(Stored data entries)
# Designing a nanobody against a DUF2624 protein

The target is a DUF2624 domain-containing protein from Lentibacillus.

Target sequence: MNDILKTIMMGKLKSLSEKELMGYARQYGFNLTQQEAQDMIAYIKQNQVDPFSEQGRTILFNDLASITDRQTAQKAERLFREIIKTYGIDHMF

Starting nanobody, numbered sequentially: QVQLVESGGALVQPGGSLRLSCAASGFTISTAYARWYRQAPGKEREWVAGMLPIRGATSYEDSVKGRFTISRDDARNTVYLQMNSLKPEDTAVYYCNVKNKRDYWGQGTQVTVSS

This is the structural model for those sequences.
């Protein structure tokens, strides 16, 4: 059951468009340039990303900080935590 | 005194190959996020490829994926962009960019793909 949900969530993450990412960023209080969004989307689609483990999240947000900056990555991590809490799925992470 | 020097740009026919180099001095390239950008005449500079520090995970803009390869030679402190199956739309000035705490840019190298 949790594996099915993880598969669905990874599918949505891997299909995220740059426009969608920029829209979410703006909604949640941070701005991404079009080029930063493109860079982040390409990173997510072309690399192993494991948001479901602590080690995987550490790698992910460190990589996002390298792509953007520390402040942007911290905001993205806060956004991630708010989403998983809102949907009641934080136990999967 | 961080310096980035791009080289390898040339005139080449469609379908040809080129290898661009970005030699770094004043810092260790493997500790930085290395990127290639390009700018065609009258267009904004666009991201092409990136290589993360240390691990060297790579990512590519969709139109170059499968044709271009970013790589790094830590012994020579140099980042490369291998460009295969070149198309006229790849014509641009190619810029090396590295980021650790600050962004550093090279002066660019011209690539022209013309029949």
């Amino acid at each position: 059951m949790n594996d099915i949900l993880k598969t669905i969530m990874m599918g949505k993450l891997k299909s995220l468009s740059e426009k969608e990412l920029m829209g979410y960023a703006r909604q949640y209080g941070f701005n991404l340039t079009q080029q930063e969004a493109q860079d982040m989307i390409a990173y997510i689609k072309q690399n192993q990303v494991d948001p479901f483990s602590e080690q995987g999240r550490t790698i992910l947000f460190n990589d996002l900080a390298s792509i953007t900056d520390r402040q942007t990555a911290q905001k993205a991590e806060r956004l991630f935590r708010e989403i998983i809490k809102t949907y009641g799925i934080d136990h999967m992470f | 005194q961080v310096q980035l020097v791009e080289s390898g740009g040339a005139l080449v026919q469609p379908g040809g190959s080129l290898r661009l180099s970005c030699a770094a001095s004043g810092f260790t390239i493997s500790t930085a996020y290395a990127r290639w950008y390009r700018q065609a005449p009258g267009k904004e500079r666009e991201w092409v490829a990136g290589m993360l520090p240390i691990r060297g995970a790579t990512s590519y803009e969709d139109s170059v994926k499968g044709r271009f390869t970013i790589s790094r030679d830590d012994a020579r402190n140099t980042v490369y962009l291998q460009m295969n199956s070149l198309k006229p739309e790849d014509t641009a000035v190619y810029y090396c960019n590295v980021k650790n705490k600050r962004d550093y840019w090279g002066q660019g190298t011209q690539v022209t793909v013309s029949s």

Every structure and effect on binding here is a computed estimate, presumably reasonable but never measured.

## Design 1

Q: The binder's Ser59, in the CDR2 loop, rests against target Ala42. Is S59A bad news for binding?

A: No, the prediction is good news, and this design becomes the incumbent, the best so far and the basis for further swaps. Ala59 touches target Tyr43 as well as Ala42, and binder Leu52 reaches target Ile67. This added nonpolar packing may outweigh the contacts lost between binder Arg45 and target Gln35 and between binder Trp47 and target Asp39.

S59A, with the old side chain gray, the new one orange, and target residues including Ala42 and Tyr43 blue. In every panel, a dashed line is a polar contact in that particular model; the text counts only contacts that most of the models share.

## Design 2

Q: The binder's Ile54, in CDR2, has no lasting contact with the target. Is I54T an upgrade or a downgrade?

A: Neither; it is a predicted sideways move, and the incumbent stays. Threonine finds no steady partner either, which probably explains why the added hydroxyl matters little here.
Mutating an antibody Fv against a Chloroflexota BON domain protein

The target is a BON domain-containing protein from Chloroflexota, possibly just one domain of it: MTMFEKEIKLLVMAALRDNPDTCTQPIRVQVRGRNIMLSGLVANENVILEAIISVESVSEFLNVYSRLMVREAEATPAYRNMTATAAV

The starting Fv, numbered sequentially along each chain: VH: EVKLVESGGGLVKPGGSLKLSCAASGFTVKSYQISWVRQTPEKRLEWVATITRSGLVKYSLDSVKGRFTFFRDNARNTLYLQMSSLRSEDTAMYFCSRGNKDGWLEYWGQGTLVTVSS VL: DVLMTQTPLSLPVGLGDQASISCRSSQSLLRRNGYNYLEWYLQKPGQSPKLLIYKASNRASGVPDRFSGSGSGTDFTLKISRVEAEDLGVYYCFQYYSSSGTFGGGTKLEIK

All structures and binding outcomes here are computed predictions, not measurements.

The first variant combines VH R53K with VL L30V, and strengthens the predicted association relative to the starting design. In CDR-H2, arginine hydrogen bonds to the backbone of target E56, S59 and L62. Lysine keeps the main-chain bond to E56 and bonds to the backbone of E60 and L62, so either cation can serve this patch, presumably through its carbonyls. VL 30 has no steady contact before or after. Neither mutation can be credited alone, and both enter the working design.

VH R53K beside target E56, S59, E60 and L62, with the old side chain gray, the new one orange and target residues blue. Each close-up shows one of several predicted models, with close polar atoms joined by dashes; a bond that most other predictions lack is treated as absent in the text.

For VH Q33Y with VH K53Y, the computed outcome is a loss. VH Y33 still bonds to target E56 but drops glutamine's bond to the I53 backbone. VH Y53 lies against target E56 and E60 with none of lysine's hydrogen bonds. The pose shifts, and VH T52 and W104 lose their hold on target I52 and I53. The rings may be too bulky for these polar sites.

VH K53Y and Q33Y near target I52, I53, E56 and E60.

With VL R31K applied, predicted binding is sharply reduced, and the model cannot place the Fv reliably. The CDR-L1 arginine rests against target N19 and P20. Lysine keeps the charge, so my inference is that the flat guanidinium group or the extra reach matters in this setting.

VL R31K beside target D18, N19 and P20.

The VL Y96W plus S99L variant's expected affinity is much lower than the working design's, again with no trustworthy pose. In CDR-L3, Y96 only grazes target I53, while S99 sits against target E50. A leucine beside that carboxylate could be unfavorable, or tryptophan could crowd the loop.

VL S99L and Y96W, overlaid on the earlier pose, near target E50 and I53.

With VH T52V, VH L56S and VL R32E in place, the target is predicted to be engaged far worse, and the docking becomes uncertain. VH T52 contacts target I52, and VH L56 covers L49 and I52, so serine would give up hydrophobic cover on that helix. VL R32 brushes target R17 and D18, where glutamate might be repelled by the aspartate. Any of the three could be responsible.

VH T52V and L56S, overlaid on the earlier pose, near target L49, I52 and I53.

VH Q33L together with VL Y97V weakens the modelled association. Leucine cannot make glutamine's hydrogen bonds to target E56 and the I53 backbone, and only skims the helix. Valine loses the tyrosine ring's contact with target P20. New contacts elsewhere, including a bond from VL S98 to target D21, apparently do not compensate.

YOUR TASK |
Every entry should be output exactly as written, please.

ANSWER TO THIS PROBLEM |
# Designing a nanobody against a DUF2624 protein

The target is a DUF2624 domain-containing protein from Lentibacillus.

Target sequence: MNDILKTIMMGKLKSLSEKELMGYARQYGFNLTQQEAQDMIAYIKQNQVDPFSEQGRTILFNDLASITDRQTAQKAERLFREIIKTYGIDHMF

Starting nanobody, numbered sequentially: QVQLVESGGALVQPGGSLRLSCAASGFTISTAYARWYRQAPGKEREWVAGMLPIRGATSYEDSVKGRFTISRDDARNTVYLQMNSLKPEDTAVYYCNVKNKRDYWGQGTQVTVSS

This is the structural model for those sequences.
């Protein structure tokens, strides 16, 4: 059951468009340039990303900080935590 | 005194190959996020490829994926962009960019793909 949900969530993450990412960023209080969004989307689609483990999240947000900056990555991590809490799925992470 | 020097740009026919180099001095390239950008005449500079520090995970803009390869030679402190199956739309000035705490840019190298 949790594996099915993880598969669905990874599918949505891997299909995220740059426009969608920029829209979410703006909604949640941070701005991404079009080029930063493109860079982040390409990173997510072309690399192993494991948001479901602590080690995987550490790698992910460190990589996002390298792509953007520390402040942007911290905001993205806060956004991630708010989403998983809102949907009641934080136990999967 | 961080310096980035791009080289390898040339005139080449469609379908040809080129290898661009970005030699770094004043810092260790493997500790930085290395990127290639390009700018065609009258267009904004666009991201092409990136290589993360240390691990060297790579990512590519969709139109170059499968044709271009970013790589790094830590012994020579140099980042490369291998460009295969070149198309006229790849014509641009190619810029090396590295980021650790600050962004550093090279002066660019011209690539022209013309029949």
């Amino acid at each position: 059951m949790n594996d099915i949900l993880k598969t669905i969530m990874m599918g949505k993450l891997k299909s995220l468009s740059e426009k969608e990412l920029m829209g979410y960023a703006r909604q949640y209080g941070f701005n991404l340039t079009q080029q930063e969004a493109q860079d982040m989307i390409a990173y997510i689609k072309q690399n192993q990303v494991d948001p479901f483990s602590e080690q995987g999240r550490t790698i992910l947000f460190n990589d996002l900080a390298s792509i953007t900056d520390r402040q942007t990555a911290q905001k993205a991590e806060r956004l991630f935590r708010e989403i998983i809490k809102t949907y009641g799925i934080d136990h999967m992470f | 005194q961080v310096q980035l020097v791009e080289s390898g740009g040339a005139l080449v026919q469609p379908g040809g190959s080129l290898r661009l180099s970005c030699a770094a001095s004043g810092f260790t390239i493997s500790t930085a996020y290395a990127r290639w950008y390009r700018q065609a005449p009258g267009k904004e500079r666009e991201w092409v490829a990136g290589m993360l520090p240390i691990r060297g995970a790579t990512s590519y803009e969709d139109s170059v994926k499968g044709r271009f390869t970013i790589s790094r030679d830590d012994a020579r402190n140099t980042v490369y962009l291998q460009m295969n199956s070149l198309k006229p739309e790849d014509t641009a000035v190619y810029y090396c960019n590295v980021k650790n705490k600050r962004d550093y840019w090279g002066q660019g190298t011209q690539v022209t793909v013309s029949s």

Every structure and effect on binding here is a computed estimate, presumably reasonable but never measured.

## Design 1

Q: The binder's Ser59, in the CDR2 loop, rests against target Ala42. Is S59A bad news for binding?

A: No, the prediction is good news, and this design becomes the incumbent, the best so far and the basis for further swaps. Ala59 touches target Tyr43 as well as Ala42, and binder Leu52 reaches target Ile67. This added nonpolar packing may outweigh the contacts lost between binder Arg45 and target Gln35 and between binder Trp47 and target Asp39.

S59A, with the old side chain gray, the new one orange, and target residues including Ala42 and Tyr43 blue. In every panel, a dashed line is a polar contact in that particular model; the text counts only contacts that most of the models share.

## Design 2

Q: The binder's Ile54, in CDR2, has no lasting contact with the target. Is I54T an upgrade or a downgrade?

A: Neither; it is a predicted sideways move, and the incumbent stays. Threonine finds no steady partner either, which probably explains why the added hydroxyl matters little here.
Mutating an antibody Fv against a Chloroflexota BON domain protein

The target is a BON domain-containing protein from Chloroflexota, possibly just one domain of it: MTMFEKEIKLLVMAALRDNPDTCTQPIRVQVRGRNIMLSGLVANENVILEAIISVESVSEFLNVYSRLMVREAEATPAYRNMTATAAV

The starting Fv, numbered sequentially along each chain: VH: EVKLVESGGGLVKPGGSLKLSCAASGFTVKSYQISWVRQTPEKRLEWVATITRSGLVKYSLDSVKGRFTFFRDNARNTLYLQMSSLRSEDTAMYFCSRGNKDGWLEYWGQGTLVTVSS VL: DVLMTQTPLSLPVGLGDQASISCRSSQSLLRRNGYNYLEWYLQKPGQSPKLLIYKASNRASGVPDRFSGSGSGTDFTLKISRVEAEDLGVYYCFQYYSSSGTFGGGTKLEIK

All structures and binding outcomes here are computed predictions, not measurements.

The first variant combines VH R53K with VL L30V, and strengthens the predicted association relative to the starting design. In CDR-H2, arginine hydrogen bonds to the backbone of target E56, S59 and L62. Lysine keeps the main-chain bond to E56 and bonds to the backbone of E60 and L62, so either cation can serve this patch, presumably through its carbonyls. VL 30 has no steady contact before or after. Neither mutation can be credited alone, and both enter the working design.

VH R53K beside target E56, S59, E60 and L62, with the old side chain gray, the new one orange and target residues blue. Each close-up shows one of several predicted models, with close polar atoms joined by dashes; a bond that most other predictions lack is treated as absent in the text.

For VH Q33Y with VH K53Y, the computed outcome is a loss. VH Y33 still bonds to target E56 but drops glutamine's bond to the I53 backbone. VH Y53 lies against target E56 and E60 with none of lysine's hydrogen bonds. The pose shifts, and VH T52 and W104 lose their hold on target I52 and I53. The rings may be too bulky for these polar sites.

VH K53Y and Q33Y near target I52, I53, E56 and E60.

With VL R31K applied, predicted binding is sharply reduced, and the model cannot place the Fv reliably. The CDR-L1 arginine rests against target N19 and P20. Lysine keeps the charge, so my inference is that the flat guanidinium group or the extra reach matters in this setting.

VL R31K beside target D18, N19 and P20.

The VL Y96W plus S99L variant's expected affinity is much lower than the working design's, again with no trustworthy pose. In CDR-L3, Y96 only grazes target I53, while S99 sits against target E50. A leucine beside that carboxylate could be unfavorable, or tryptophan could crowd the loop.

VL S99L and Y96W, overlaid on the earlier pose, near target E50 and I53.

With VH T52V, VH L56S and VL R32E in place, the target is predicted to be engaged far worse, and the docking becomes uncertain. VH T52 contacts target I52, and VH L56 covers L49 and I52, so serine would give up hydrophobic cover on that helix. VL R32 brushes target R17 and D18, where glutamate might be repelled by the aspartate. Any of the three could be responsible.

VH T52V and L56S, overlaid on the earlier pose, near target L49, I52 and I53.

VH Q33L together with VL Y97V weakens the modelled association. Leucine cannot make glutamine's hydrogen bonds to target E56 and the I53 backbone, and only skims the helix. Valine loses the tyrosine ring's contact with target P20. New contacts elsewhere, including a bond from VL S98 to target D21, apparently do not compensate.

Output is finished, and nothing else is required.